Record extracts
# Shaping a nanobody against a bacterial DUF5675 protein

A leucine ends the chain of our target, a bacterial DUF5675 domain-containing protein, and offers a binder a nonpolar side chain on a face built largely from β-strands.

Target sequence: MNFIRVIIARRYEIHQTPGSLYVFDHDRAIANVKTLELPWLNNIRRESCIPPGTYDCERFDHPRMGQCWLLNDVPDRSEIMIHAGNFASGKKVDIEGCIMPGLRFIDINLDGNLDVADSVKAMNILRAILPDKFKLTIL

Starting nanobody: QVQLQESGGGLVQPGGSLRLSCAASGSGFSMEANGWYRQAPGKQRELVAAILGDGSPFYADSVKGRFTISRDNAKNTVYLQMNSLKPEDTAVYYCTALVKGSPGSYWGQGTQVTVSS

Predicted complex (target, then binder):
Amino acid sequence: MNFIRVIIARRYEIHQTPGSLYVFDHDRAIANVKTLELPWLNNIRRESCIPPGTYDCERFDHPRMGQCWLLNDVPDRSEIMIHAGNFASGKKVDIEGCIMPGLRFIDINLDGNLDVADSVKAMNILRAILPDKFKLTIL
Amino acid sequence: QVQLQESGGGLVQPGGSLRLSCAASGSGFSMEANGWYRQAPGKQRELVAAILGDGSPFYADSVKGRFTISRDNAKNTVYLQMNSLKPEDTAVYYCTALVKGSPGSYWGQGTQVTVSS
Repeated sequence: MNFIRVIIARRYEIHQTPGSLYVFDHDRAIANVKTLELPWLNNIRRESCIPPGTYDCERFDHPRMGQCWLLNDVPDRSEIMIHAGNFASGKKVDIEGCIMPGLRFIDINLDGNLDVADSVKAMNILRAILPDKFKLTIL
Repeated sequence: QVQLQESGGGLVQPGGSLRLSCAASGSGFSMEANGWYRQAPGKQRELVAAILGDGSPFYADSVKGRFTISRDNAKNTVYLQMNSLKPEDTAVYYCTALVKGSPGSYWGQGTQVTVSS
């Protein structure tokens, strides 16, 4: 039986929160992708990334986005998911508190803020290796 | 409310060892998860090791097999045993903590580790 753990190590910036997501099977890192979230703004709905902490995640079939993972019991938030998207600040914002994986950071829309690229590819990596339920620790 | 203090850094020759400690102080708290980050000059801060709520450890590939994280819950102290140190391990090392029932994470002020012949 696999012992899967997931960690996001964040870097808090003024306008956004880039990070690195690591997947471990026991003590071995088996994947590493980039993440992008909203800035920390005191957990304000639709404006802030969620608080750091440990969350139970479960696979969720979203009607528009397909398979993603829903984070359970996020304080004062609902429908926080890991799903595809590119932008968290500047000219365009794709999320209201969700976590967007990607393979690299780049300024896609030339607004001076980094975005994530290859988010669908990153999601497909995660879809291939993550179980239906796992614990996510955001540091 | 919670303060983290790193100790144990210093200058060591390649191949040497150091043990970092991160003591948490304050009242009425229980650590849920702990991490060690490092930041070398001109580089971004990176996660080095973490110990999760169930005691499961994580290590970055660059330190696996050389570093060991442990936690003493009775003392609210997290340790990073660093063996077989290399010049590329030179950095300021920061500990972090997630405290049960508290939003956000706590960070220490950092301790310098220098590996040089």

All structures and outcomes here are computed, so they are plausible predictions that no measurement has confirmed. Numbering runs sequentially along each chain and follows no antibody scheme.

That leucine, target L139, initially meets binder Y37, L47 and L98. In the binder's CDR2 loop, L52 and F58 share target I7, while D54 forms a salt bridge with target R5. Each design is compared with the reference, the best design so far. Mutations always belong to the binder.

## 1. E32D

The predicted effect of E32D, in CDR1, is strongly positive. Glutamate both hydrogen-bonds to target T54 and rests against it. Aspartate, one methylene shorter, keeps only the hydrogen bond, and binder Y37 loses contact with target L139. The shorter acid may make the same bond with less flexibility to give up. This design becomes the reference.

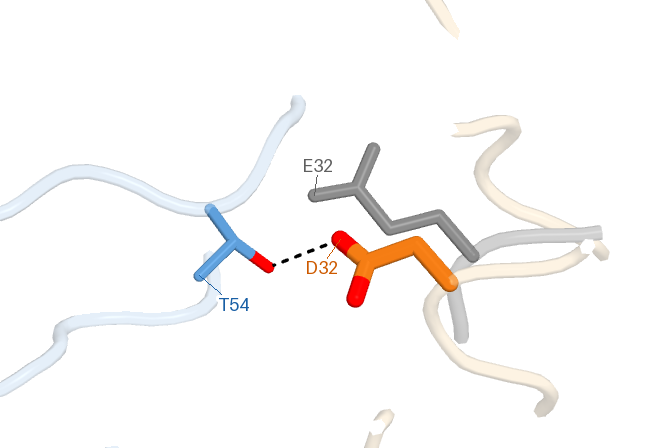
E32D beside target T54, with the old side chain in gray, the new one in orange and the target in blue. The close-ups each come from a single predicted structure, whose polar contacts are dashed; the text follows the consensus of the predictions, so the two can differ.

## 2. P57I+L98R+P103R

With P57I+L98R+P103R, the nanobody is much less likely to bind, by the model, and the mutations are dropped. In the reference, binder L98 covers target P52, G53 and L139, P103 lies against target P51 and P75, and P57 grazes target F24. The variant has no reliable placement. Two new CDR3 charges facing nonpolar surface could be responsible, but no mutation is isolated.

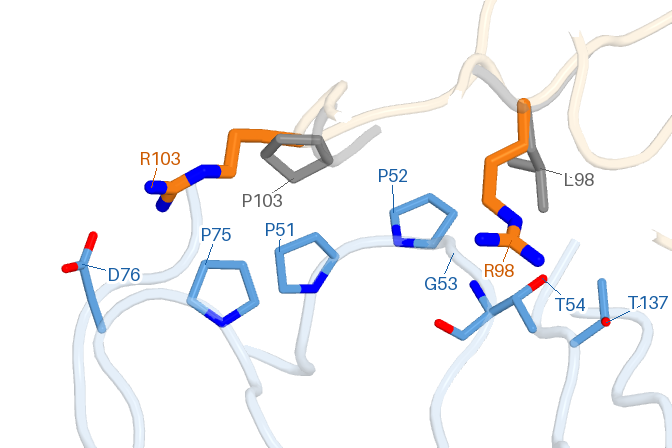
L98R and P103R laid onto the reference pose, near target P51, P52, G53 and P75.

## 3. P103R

Work required
Go through the records and show every line with the string "bacterial" in it.

Response box
# Shaping a nanobody against a bacterial DUF5675 protein
A leucine ends the chain of our target, a bacterial DUF5675 domain-containing protein, and offers a binder a nonpolar side chain on a face built largely from β-strands.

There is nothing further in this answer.